Pegylated Protein Encapsulated Multivesicular Liposomes: A Novel Approach for Sustained Release of Interferon α

Abstract

Hepatitis C viral chemotherapy suffers from a relatively short half-life of the interferon α-2a (IFN α). To address this issue, we investigated the effects of polyethylene glycol modification and their subsequent encapsulation in multivesicular liposomes (MVLs), on the release properties of IFN α. In the present study, interferon-α was conjugated with methoxy-polyethylene glycol (mPEG, MW 5000). Prepared IFN α-mPEG5000 conjugate (IFN α-mPEG5000) was purified with size exclusion chromatography. The relative in vitro anti-viral activity of pegylated interferon α-2a was found to 87.9% of the unmodified IFN α. Pegylated IFN α encapsulated multivesicular liposomes were prepared by double emulsification technique followed by evaporation of organic solvents from chloroform ether spherules suspended in water. Prepared MVLs were then characterized for shape, size, vesicle count, encapsulation efficiency, and in vitro release rate. In process stability studies of pegylated IFN α protein exhibited better stability when exposed to chloroform: diethyl ether (1:1 ratio) mixture as well as variable vortexing time as compared to native IFN α. Relatively high percentage of encapsulation of protein (∼75%) was achieved.

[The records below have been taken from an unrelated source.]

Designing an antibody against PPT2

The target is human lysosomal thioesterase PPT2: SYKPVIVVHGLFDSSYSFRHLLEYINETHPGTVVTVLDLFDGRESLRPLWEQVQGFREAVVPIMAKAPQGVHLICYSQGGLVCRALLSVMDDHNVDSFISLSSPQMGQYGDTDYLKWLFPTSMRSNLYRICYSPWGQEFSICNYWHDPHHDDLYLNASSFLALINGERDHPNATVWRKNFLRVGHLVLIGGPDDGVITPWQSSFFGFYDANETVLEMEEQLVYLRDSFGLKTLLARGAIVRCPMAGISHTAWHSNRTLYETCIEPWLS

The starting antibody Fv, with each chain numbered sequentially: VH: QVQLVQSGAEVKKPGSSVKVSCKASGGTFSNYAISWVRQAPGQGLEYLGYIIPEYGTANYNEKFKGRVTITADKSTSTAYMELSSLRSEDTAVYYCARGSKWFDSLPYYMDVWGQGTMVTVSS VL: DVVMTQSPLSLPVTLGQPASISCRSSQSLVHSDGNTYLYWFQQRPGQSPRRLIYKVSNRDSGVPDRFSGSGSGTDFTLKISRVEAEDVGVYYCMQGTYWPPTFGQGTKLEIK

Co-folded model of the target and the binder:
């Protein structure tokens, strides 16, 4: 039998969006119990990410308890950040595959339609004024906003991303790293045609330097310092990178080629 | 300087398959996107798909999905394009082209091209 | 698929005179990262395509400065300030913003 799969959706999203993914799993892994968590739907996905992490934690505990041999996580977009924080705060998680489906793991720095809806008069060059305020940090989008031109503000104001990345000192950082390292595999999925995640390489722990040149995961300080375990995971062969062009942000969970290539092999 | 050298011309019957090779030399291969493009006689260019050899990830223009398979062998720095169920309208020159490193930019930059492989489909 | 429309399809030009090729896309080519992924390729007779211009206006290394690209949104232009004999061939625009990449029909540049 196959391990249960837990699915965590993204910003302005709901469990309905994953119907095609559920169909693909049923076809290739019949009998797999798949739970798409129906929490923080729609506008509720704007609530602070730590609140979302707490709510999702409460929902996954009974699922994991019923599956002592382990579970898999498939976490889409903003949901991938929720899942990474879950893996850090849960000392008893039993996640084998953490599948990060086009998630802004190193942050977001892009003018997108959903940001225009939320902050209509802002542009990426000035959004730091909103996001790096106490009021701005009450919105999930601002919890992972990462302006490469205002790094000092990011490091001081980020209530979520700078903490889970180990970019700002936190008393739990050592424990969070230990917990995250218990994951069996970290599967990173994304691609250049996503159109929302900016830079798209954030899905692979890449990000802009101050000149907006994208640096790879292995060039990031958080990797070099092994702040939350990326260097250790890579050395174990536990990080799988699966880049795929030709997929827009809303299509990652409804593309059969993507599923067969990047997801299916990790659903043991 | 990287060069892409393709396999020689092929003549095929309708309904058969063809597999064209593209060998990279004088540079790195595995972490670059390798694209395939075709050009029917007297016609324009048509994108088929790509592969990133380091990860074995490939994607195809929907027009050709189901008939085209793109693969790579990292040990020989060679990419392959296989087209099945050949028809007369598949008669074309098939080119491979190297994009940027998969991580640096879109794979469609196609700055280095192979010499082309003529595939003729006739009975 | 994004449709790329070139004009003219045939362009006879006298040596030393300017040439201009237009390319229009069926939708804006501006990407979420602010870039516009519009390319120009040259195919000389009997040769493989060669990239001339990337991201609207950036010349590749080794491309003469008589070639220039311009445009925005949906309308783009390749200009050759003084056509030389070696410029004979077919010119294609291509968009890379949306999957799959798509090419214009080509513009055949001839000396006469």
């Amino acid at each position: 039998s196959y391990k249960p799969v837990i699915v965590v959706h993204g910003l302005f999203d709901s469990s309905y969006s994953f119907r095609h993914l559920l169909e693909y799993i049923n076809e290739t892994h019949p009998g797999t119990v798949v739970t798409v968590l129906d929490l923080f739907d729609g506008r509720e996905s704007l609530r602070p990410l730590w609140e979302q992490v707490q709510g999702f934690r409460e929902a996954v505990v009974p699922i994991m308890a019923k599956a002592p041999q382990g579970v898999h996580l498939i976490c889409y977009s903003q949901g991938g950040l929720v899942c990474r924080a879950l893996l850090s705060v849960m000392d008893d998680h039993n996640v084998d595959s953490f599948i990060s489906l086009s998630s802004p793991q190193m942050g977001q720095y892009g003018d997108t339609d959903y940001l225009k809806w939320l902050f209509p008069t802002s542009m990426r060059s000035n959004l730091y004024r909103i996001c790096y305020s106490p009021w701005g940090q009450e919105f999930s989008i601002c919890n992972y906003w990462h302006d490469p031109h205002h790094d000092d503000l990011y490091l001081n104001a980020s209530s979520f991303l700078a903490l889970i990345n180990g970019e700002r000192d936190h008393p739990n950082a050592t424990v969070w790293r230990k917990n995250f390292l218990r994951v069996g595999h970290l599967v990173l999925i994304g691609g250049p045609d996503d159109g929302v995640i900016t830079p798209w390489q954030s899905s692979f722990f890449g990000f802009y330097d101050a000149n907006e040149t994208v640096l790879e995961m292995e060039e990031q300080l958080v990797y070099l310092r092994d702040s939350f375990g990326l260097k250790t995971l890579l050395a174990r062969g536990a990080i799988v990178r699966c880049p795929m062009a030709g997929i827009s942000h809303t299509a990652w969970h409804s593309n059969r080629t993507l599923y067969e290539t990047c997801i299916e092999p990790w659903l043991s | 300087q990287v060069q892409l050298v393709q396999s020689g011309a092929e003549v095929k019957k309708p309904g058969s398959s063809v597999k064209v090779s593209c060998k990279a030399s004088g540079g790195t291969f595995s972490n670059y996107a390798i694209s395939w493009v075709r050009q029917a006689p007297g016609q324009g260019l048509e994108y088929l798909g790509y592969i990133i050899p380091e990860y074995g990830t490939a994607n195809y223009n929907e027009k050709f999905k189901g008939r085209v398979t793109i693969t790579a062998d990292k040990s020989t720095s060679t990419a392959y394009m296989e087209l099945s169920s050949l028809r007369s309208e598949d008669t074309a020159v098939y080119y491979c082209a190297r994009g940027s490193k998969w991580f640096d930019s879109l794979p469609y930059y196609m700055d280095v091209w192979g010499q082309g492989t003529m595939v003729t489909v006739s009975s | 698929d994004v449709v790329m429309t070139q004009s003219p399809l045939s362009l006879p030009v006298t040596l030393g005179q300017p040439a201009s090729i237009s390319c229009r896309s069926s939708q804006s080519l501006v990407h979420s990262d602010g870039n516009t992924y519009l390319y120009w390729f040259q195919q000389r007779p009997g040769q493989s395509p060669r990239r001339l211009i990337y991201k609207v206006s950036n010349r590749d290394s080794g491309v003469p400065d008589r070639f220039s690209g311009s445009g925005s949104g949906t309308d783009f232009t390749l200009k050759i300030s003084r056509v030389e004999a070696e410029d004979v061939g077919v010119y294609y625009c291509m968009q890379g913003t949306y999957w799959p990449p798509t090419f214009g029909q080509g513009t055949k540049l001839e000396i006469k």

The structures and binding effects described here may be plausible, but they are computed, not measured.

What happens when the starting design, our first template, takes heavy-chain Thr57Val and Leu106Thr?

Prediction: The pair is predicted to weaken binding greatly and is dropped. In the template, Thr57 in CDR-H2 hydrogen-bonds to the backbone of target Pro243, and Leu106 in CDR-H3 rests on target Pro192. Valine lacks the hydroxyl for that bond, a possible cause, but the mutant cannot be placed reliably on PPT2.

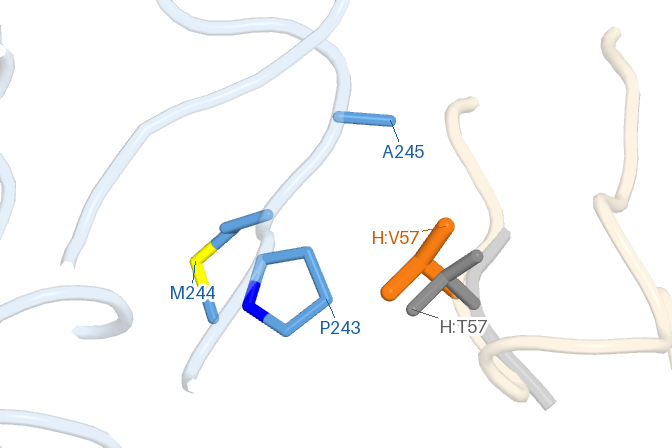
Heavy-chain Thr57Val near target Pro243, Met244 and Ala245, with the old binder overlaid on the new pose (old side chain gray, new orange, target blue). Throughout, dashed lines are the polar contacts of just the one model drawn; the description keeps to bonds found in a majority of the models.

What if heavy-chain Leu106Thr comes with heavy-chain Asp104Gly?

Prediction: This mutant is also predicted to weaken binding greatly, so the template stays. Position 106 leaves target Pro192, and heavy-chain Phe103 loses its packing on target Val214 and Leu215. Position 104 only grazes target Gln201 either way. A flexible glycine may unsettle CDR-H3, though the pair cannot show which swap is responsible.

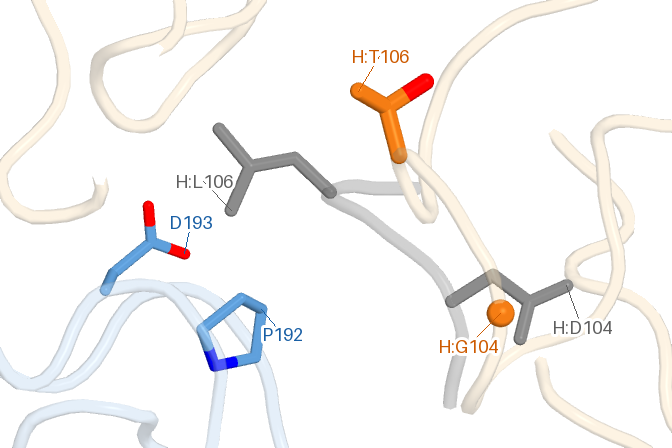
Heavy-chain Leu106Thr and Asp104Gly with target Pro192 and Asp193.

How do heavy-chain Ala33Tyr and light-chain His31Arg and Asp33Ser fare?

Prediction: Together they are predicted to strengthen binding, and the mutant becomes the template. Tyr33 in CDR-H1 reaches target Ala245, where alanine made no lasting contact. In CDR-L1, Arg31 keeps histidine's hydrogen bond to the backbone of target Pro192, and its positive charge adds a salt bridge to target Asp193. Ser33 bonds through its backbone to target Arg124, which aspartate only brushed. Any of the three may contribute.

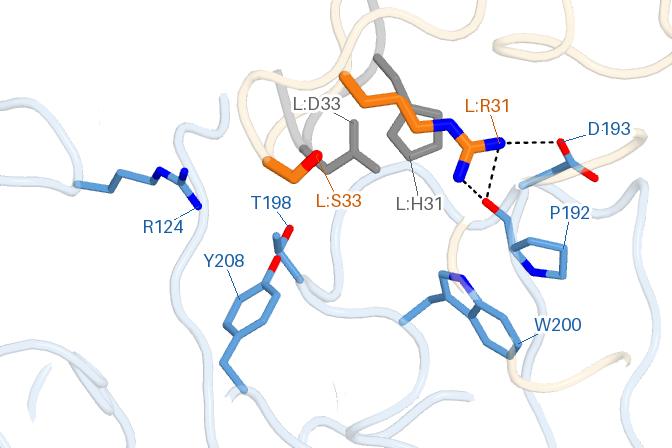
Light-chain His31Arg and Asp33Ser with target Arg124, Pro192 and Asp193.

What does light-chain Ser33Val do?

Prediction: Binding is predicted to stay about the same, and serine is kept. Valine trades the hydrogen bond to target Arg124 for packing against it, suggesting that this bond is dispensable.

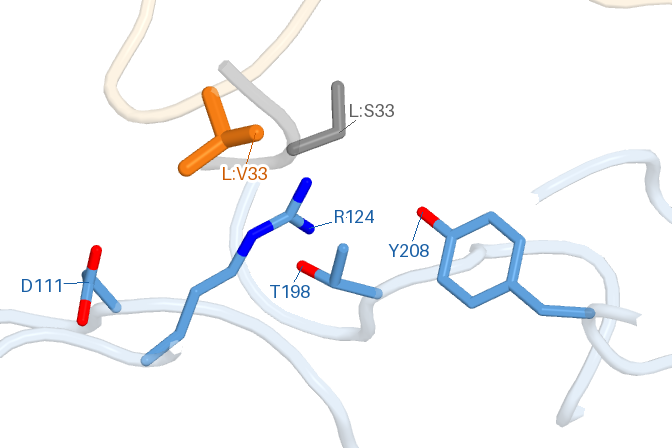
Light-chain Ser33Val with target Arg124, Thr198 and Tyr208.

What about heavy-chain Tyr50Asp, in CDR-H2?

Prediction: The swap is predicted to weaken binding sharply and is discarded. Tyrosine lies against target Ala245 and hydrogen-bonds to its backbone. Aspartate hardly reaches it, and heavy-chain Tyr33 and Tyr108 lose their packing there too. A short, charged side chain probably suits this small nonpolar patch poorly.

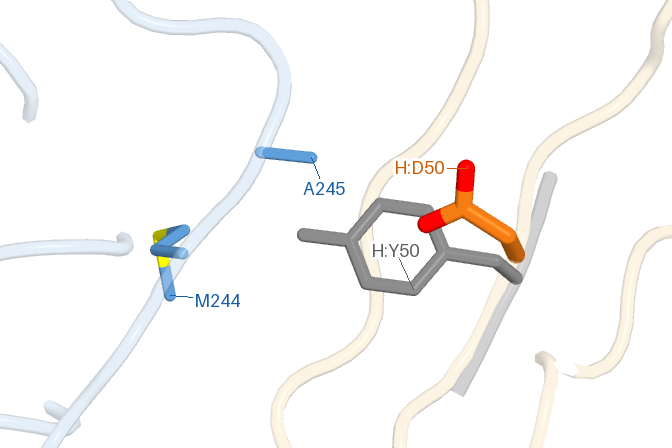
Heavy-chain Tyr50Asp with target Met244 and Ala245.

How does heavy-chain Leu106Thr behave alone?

In vitro release profile of pegylated IFN α-mPEG5000 containing MVLs in the PBS showed lower initial burst release with sustained and incomplete release over a period of 1 week. In contrast, native IFN α entrapped MVLs were observed as higher initial burst release, i.e., nearly 35% followed by almost complete release. The results confirmed the possibility of multivesicular liposomes as a long-acting or sustained-release delivery system using a combination of pegylation and encapsulation technique for controlled delivery of interferon α.